> _Brief_
In the material below, pictures must be dropped. Repeat exactly, and only, the lines from the line with "## 10. Light-chain Y37L" to the line with "## 12. Light-chain V99L", both ends included.

_____

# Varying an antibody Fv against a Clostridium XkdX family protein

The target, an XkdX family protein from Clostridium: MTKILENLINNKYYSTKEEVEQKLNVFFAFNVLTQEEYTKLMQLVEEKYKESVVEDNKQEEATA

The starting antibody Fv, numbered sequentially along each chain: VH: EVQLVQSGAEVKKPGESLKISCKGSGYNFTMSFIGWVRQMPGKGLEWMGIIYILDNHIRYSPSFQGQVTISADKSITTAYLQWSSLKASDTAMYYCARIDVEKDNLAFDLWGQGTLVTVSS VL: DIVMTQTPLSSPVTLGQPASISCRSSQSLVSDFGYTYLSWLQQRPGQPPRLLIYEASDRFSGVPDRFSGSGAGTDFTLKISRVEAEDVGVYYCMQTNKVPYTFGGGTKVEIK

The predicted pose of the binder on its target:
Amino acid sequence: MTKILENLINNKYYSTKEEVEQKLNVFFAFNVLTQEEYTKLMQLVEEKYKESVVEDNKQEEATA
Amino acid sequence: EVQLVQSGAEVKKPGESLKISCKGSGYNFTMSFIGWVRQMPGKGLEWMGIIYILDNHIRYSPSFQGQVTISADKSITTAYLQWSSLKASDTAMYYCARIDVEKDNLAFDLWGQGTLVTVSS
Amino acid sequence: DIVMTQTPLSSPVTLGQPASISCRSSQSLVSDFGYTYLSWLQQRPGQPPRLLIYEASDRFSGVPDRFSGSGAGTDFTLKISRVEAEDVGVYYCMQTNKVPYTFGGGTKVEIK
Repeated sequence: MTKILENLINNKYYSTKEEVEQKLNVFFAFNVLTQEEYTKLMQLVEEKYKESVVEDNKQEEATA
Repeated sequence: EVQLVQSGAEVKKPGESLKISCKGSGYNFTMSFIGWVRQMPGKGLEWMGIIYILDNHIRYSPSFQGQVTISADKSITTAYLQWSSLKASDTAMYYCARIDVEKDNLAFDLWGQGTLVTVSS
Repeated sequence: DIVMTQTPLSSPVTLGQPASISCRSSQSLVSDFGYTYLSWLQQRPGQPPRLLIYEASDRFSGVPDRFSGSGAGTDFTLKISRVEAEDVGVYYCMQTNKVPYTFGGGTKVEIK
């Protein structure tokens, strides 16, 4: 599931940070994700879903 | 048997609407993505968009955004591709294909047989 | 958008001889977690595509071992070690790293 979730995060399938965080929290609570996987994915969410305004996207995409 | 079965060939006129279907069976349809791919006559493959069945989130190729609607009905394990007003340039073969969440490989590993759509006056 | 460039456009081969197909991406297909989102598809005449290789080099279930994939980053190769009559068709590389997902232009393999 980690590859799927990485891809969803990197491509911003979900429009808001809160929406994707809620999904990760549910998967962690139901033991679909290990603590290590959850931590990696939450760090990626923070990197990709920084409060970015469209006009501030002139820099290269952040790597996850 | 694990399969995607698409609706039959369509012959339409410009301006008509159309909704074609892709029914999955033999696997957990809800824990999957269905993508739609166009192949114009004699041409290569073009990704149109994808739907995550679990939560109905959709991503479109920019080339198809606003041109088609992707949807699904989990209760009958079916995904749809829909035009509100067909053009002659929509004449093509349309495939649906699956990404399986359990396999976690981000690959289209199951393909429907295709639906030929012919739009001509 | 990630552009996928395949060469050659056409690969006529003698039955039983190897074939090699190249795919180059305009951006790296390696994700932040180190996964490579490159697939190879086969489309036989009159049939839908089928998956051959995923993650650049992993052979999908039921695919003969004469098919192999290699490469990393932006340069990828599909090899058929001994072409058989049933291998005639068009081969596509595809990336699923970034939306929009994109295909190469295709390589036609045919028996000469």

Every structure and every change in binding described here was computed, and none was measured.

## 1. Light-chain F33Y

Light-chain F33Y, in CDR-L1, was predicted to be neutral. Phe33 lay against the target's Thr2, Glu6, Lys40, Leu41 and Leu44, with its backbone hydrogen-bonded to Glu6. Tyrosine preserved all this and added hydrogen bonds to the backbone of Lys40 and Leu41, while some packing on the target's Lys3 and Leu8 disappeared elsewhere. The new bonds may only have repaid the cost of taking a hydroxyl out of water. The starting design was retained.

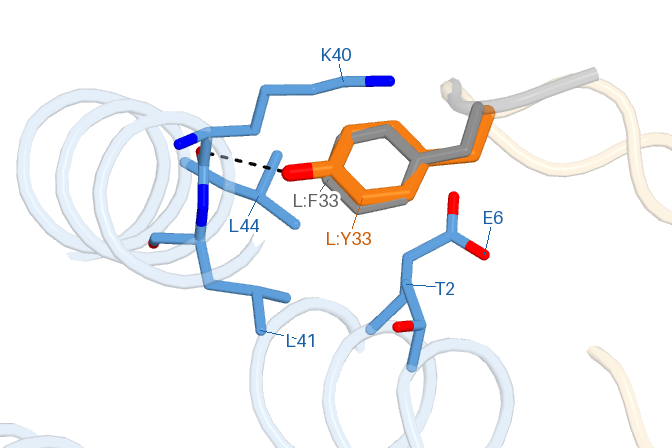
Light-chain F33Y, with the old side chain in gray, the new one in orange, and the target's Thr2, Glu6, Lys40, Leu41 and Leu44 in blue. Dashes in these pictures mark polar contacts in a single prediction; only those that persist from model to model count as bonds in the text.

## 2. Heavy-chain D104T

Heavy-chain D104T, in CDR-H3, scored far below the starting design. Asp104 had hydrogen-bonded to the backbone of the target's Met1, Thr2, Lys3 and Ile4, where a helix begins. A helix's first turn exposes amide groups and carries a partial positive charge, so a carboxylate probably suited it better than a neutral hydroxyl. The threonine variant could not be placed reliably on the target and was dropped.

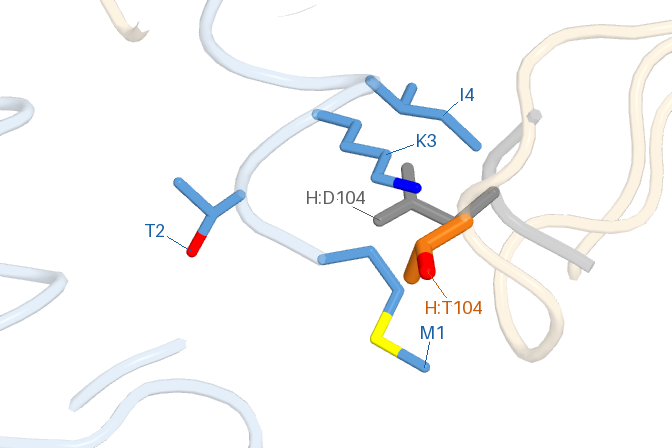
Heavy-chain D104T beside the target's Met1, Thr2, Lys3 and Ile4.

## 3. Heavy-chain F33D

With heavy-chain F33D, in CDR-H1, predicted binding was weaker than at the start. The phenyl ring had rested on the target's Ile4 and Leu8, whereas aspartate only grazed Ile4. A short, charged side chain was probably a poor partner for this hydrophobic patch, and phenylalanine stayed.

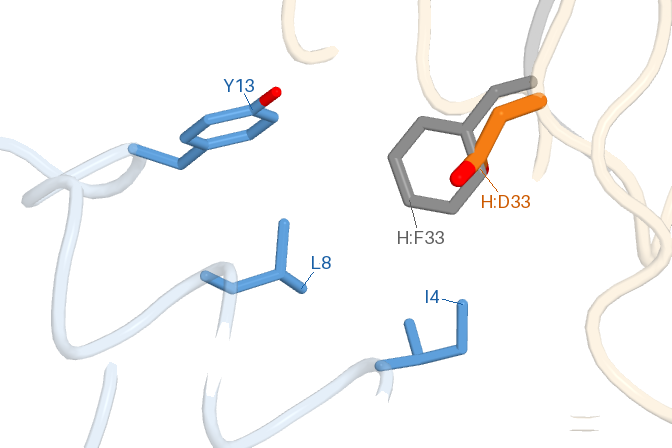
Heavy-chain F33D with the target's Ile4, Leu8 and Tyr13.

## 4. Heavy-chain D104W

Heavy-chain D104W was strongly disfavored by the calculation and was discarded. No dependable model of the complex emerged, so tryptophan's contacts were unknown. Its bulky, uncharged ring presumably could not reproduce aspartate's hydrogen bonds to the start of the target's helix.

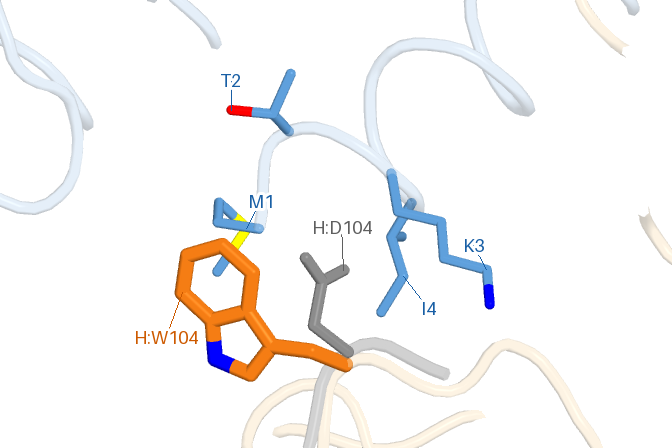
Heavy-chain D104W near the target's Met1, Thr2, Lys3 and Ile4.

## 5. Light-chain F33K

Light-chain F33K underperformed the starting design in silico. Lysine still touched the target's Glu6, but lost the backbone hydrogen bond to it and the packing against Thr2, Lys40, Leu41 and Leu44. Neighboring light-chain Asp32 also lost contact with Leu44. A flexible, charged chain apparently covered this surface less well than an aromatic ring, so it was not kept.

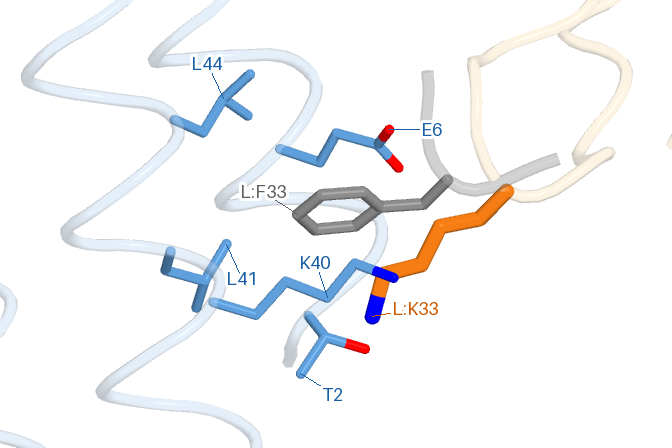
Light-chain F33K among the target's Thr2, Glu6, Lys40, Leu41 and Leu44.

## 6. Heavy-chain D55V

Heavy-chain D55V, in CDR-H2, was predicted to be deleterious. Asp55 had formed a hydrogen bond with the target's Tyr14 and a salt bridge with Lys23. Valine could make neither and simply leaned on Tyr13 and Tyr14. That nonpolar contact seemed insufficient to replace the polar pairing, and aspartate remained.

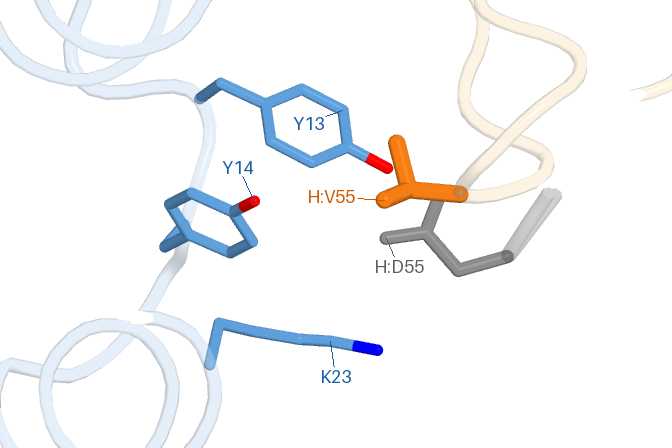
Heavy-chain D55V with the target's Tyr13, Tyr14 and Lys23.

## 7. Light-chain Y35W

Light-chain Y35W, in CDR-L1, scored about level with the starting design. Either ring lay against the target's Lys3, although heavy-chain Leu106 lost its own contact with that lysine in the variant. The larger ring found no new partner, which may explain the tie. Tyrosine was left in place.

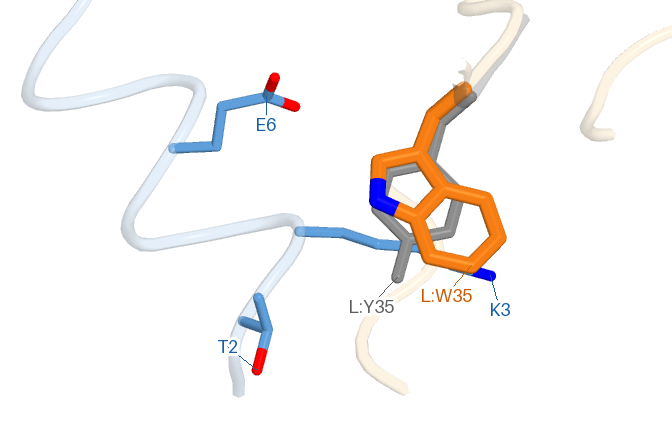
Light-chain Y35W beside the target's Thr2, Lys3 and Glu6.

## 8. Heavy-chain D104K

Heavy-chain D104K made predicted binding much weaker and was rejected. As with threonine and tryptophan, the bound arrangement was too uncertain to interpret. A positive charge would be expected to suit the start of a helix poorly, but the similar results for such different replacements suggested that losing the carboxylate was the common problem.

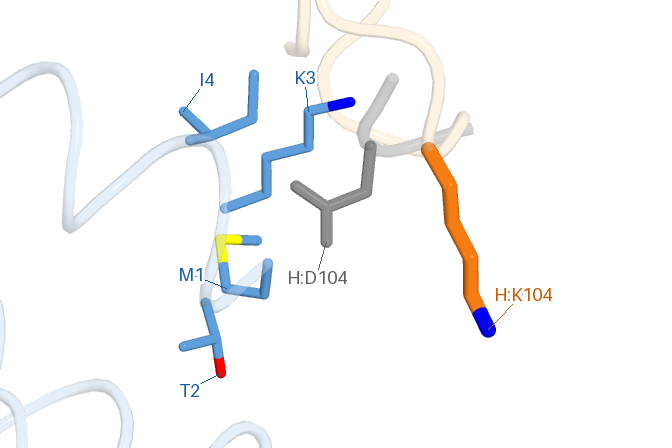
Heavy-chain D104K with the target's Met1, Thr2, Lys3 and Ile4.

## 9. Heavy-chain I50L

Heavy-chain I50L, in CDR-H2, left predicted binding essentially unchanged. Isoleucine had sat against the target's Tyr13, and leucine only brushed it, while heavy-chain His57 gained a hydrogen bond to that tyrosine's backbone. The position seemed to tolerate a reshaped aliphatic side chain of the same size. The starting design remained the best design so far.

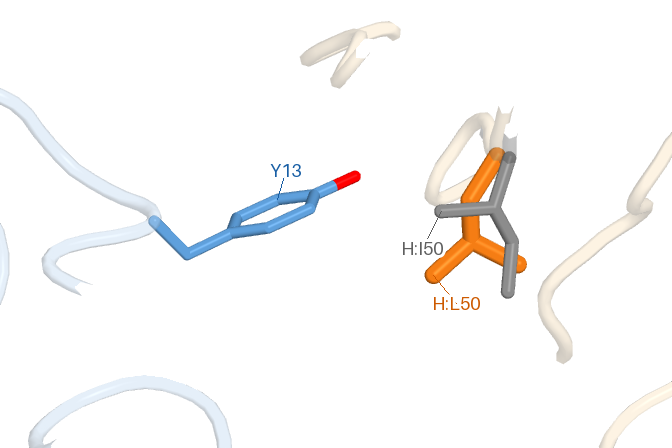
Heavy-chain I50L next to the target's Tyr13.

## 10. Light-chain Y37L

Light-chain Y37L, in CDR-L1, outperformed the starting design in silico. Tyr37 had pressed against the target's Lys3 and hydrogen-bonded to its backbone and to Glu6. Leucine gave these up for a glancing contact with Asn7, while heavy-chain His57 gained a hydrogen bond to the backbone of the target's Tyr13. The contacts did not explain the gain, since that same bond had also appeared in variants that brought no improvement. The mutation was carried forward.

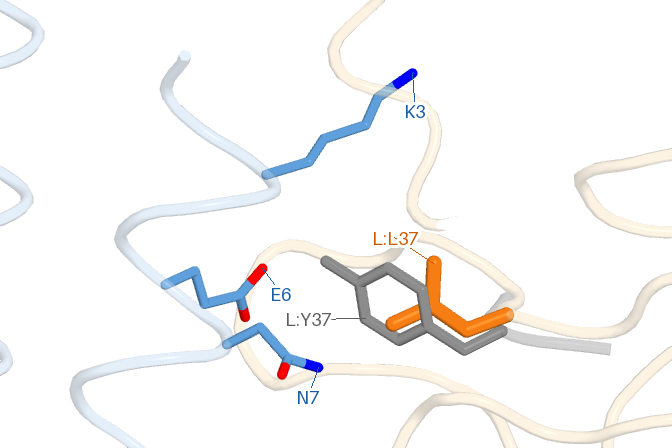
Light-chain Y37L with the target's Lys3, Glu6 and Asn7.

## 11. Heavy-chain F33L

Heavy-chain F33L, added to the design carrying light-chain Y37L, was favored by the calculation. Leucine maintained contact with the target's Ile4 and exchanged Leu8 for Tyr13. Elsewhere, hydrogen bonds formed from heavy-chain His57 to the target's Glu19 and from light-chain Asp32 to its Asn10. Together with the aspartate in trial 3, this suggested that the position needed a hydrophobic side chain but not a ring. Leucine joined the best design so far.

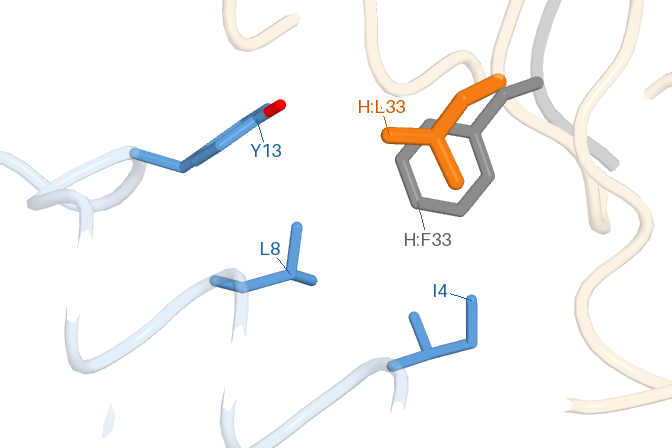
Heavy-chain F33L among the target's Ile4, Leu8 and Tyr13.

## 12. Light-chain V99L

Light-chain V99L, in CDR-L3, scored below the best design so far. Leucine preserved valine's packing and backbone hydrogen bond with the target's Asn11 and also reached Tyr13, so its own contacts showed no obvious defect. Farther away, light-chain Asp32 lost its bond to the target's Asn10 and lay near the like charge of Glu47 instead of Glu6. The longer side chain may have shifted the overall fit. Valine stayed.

_____

> _Solution to this problem_
## 10. Light-chain Y37L

Light-chain Y37L, in CDR-L1, outperformed the starting design in silico. Tyr37 had pressed against the target's Lys3 and hydrogen-bonded to its backbone and to Glu6. Leucine gave these up for a glancing contact with Asn7, while heavy-chain His57 gained a hydrogen bond to the backbone of the target's Tyr13. The contacts did not explain the gain, since that same bond had also appeared in variants that brought no improvement. The mutation was carried forward.

Light-chain Y37L with the target's Lys3, Glu6 and Asn7.

## 11. Heavy-chain F33L

Heavy-chain F33L, added to the design carrying light-chain Y37L, was favored by the calculation. Leucine maintained contact with the target's Ile4 and exchanged Leu8 for Tyr13. Elsewhere, hydrogen bonds formed from heavy-chain His57 to the target's Glu19 and from light-chain Asp32 to its Asn10. Together with the aspartate in trial 3, this suggested that the position needed a hydrophobic side chain but not a ring. Leucine joined the best design so far.

Heavy-chain F33L among the target's Ile4, Leu8 and Tyr13.

## 12. Light-chain V99L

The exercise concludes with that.